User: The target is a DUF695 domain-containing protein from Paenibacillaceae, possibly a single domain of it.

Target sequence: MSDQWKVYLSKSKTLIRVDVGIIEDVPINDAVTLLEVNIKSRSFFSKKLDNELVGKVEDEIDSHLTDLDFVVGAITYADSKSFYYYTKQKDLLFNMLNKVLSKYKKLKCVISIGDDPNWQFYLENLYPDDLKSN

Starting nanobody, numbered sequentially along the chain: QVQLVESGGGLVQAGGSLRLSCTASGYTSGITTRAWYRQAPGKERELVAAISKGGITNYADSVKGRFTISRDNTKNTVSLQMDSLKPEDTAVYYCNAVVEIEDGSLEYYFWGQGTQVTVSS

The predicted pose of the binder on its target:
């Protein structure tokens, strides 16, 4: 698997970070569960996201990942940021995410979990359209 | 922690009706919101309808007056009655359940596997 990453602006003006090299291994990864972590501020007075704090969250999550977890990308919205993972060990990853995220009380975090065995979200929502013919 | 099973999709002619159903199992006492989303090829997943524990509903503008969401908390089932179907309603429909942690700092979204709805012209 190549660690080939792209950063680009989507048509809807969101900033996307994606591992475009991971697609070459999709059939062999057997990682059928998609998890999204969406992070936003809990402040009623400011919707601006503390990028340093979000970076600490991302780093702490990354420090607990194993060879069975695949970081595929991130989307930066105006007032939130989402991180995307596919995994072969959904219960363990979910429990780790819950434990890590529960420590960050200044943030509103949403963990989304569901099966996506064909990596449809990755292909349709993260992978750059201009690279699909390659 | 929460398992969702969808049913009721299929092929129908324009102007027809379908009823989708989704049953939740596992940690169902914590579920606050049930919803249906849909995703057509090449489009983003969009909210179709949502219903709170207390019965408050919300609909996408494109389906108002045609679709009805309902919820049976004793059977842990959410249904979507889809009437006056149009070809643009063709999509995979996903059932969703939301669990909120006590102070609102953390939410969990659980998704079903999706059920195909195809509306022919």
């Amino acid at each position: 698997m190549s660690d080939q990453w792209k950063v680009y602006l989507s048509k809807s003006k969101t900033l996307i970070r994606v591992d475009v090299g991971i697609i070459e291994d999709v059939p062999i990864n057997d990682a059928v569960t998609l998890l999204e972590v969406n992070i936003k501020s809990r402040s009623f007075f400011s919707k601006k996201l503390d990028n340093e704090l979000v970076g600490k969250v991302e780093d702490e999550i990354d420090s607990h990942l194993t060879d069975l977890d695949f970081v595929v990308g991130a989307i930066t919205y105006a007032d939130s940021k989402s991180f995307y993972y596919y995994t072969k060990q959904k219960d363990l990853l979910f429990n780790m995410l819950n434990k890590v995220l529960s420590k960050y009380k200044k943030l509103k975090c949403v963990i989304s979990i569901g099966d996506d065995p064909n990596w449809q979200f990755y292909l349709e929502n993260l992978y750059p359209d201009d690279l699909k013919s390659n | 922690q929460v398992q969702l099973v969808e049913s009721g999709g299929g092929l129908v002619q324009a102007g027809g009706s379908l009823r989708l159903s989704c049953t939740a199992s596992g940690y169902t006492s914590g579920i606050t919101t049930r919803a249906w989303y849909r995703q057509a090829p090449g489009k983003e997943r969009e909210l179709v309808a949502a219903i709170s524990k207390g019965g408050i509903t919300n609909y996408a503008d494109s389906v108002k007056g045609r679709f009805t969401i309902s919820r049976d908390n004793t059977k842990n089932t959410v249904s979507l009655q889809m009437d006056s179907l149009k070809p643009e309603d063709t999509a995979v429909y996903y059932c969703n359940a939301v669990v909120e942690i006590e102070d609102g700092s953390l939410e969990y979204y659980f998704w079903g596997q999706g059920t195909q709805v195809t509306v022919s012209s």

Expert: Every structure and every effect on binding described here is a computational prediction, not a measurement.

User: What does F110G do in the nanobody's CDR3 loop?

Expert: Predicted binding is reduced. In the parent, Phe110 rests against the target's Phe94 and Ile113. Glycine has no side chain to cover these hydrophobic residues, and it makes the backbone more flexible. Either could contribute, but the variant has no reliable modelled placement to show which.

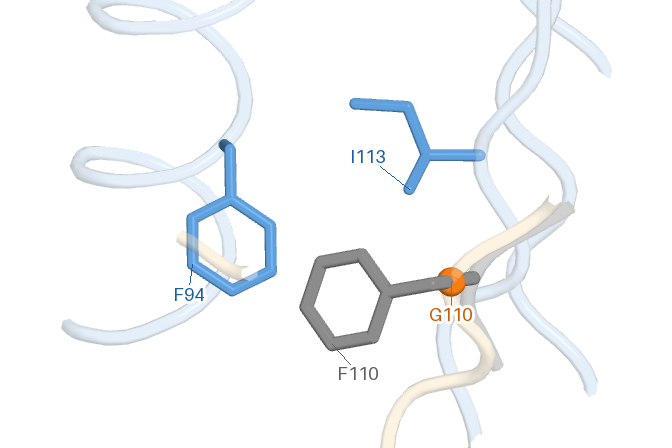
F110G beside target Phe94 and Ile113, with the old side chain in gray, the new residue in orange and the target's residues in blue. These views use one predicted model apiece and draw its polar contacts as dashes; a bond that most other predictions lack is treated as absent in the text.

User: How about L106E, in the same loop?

• • • • •

**Directions**
Count the lines of the material above that contain the word "nanobody", then give only that count.

**Output for this task**
2